NUDE WITH HANDGUN AND ROSARY
The small silver crucified man hangs between her breasts like an arrow directing attention away from the face in its nimbus of unasked-for beauty, all that stands between her and apparition, while pointing the way to the ever inexplicable V, all that’s left of her animal: damp, like the tip of a painter’s brush just dipped in darkest blue. She had put the thing on like a necklace and gone to admire it in the full-length mirror, in muted light the color of gold’s shadow at this late-afternoon hour. There’s a light that enters houses with no other house in sight. How describe it? But then there are more important thins to think about than light. It lies on the dresser blackly glowing, the one object that’s completely self-explanatory here. Just look at you, child with the sun-colored eyes, waiting in line with love’s innumerable patients and their grievances at scarecrowlike standstill, how slowly, how badly, they mend; just one more being tested in need of new double-thick Coke-bottle glasses, straining in the poor light to make out the oversize letters of their own obituaries while they’re waiting to be born… Soon, soon, between one instant and the next, you will be well.

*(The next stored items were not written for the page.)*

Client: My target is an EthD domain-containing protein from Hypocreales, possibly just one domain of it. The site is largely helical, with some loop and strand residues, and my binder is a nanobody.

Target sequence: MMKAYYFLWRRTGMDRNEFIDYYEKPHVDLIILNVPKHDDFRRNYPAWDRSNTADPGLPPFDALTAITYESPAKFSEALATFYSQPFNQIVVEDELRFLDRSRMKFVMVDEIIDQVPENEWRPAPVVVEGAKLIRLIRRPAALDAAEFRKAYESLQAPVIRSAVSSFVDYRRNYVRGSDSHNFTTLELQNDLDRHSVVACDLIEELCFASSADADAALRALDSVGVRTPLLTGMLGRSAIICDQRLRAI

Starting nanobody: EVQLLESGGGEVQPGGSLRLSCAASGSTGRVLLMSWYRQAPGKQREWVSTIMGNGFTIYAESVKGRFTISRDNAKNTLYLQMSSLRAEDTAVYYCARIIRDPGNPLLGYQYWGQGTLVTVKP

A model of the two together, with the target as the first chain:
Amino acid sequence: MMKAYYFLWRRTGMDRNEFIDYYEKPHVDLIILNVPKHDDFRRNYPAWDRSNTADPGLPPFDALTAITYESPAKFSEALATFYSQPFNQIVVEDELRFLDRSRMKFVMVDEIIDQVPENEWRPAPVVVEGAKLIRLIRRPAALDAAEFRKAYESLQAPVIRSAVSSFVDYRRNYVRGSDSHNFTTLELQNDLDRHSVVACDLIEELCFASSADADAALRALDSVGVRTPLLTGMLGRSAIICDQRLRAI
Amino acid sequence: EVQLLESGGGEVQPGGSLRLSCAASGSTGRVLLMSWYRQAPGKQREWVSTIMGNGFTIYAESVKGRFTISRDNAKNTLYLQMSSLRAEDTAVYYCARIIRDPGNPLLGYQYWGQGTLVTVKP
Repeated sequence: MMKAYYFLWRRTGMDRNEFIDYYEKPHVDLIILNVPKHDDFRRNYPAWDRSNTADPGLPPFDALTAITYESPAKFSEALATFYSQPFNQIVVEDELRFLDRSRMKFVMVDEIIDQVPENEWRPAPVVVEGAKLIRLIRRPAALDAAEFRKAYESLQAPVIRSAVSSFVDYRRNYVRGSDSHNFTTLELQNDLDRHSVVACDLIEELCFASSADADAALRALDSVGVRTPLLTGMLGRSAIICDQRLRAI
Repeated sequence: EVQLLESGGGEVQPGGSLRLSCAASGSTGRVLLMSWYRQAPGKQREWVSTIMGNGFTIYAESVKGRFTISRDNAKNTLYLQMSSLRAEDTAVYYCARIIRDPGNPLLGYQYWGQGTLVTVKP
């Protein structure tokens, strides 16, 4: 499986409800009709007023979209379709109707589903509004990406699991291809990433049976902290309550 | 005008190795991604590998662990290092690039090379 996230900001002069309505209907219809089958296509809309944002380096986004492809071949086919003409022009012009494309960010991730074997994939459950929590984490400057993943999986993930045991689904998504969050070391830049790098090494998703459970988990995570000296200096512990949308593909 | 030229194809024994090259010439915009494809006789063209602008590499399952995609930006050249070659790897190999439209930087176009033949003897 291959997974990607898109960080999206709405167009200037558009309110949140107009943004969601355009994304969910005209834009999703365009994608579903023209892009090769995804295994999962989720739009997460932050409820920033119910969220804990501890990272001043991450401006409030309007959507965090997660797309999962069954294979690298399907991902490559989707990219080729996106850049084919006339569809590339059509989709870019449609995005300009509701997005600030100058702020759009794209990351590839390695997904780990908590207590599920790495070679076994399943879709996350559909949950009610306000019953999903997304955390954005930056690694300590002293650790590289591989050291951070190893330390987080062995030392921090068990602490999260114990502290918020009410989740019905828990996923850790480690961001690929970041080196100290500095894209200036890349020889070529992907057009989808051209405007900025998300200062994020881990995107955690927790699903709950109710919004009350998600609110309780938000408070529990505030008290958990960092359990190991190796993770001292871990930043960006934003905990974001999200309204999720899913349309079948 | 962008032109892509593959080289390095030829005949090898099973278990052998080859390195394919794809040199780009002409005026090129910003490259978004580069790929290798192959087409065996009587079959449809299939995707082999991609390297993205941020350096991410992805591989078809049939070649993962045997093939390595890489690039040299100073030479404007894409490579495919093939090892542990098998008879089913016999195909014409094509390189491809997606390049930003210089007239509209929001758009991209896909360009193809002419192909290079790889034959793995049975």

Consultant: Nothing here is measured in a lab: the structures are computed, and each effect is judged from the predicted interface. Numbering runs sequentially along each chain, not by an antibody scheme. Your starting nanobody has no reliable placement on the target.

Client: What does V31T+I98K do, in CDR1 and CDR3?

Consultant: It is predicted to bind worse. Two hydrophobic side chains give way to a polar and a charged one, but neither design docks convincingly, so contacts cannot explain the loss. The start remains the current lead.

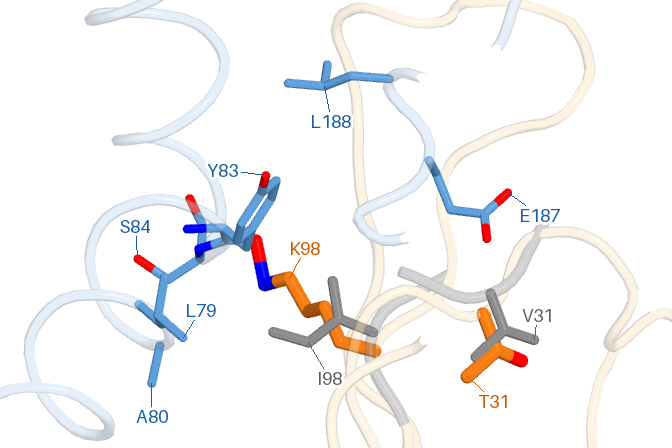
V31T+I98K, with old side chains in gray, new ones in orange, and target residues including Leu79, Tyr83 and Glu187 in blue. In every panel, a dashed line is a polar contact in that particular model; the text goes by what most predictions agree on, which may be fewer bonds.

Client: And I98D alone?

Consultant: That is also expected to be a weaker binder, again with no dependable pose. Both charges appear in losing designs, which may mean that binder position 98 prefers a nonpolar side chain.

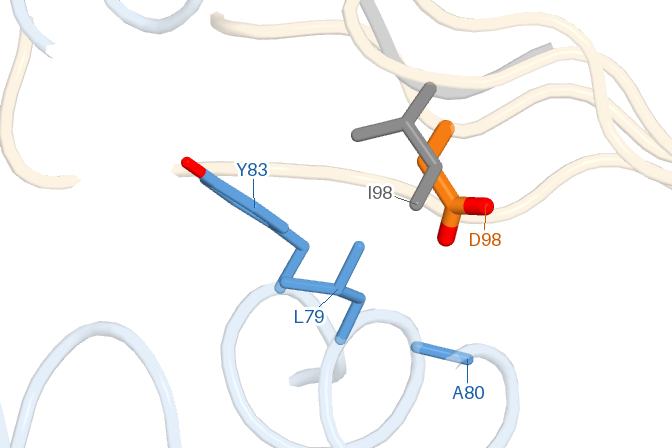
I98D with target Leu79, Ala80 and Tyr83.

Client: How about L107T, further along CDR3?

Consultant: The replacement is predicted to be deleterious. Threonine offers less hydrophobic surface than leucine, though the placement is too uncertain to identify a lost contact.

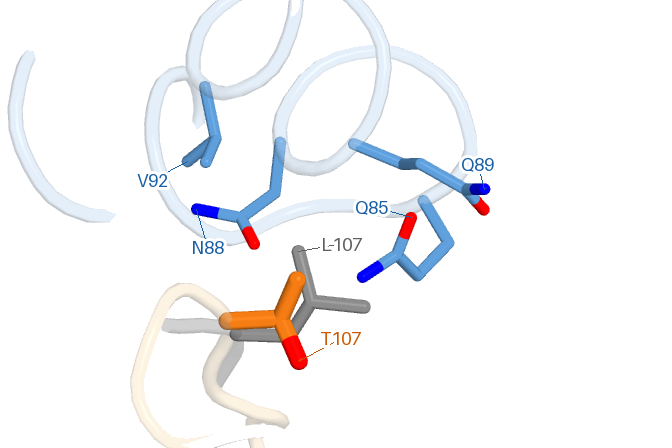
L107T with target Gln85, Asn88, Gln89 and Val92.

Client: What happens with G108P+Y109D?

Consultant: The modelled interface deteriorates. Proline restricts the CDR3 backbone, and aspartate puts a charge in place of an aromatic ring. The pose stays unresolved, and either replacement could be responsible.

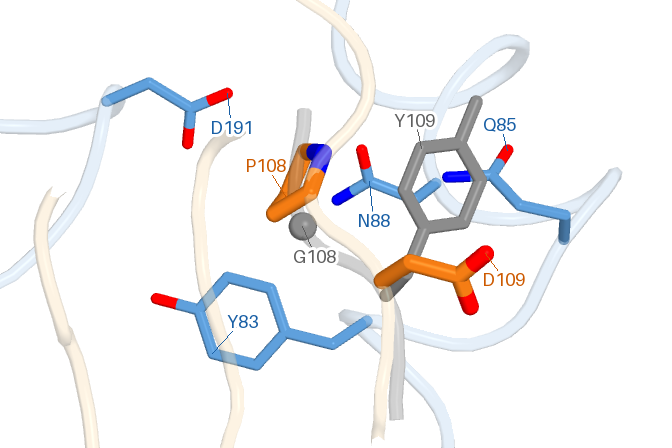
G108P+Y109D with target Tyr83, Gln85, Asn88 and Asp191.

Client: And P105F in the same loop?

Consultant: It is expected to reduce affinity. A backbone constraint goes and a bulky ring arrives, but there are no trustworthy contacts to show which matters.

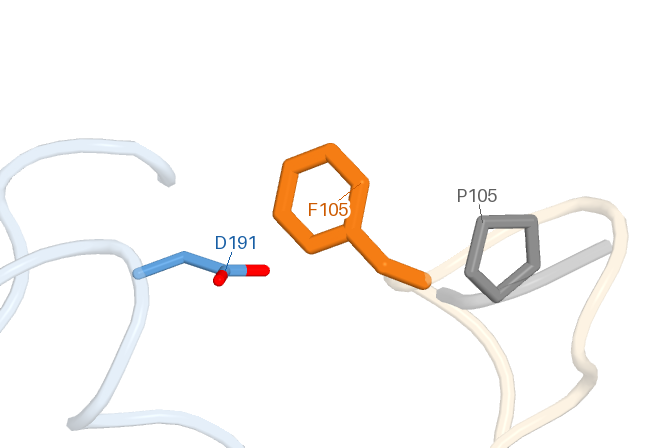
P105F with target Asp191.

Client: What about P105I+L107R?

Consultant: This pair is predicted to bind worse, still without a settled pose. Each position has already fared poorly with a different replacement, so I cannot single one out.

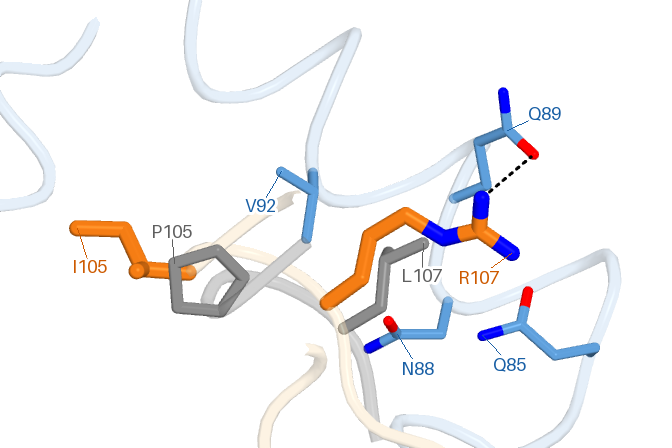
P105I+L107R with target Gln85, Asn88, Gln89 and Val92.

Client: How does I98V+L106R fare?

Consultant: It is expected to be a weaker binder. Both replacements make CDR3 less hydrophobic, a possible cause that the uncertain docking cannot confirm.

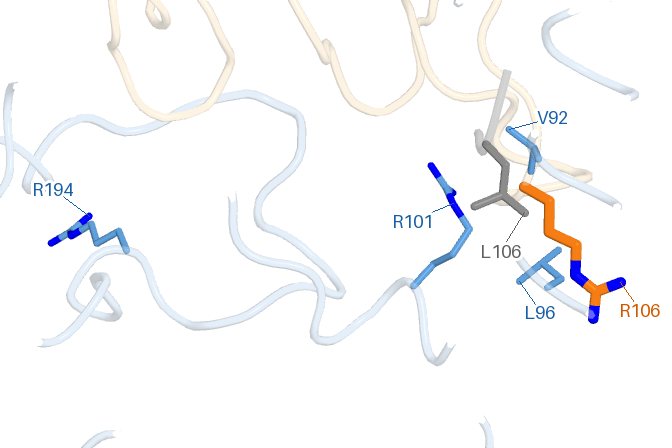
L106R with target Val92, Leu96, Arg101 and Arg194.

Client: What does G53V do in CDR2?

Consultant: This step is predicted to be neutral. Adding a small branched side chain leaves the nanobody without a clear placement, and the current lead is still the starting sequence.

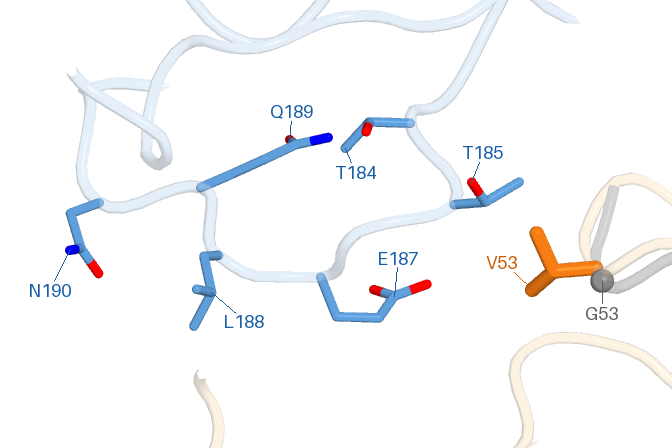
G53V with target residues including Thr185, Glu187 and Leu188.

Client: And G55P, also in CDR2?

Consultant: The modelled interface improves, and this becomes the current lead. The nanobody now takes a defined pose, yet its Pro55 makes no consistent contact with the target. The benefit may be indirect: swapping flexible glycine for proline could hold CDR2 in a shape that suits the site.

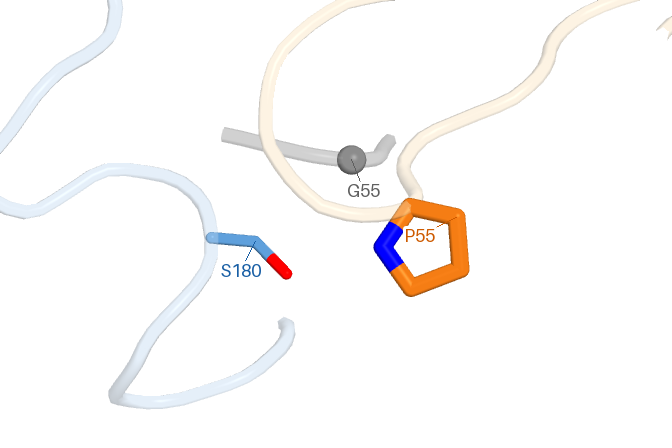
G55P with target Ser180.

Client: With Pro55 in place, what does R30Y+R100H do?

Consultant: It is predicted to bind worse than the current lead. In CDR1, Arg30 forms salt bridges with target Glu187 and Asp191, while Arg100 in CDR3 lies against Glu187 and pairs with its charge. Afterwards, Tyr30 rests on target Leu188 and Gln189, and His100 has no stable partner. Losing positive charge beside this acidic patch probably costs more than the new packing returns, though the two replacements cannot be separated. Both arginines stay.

There is a sound that comes from houses with no other house in sight.
DEAD SEAGULL
Seagull in the corn, postage stamp-size cornfield in the woods, in the middle of the state, and how you ever got here. Weather of heaven, July Massachusetts, the blue sky one endless goodbye. Give me a minute, maggot-swarming preview of the future, give me a moment. You can hone a blade until there is no blade, or dwell with magnifying glass so long on a word that finally it darkens, is not, and fire in widening circles consumes the world. For a moment only, stay with me, mystery. Before you change completely into something other, slow cloud, entrance, spell, not yet remembered name, stay; tell me what you mean. A dead bird is not a dead bird I was once told by someone who knows.
SONG
Wisteria rain, where is your child-mother? This must be the last bee on earth. So you find no more grandeur or mystery here? Perhaps you neglected to bring any. Heckling sparrows, vast electron cloud of gnats on windless water. Night blue volume in a language no one reads…Are we tired yet? Are you finished debating the blind who insist that light doesn’t exist, and have proof of it? Nobody’s alone, God is alone. If you liked being born, you’ll love dying.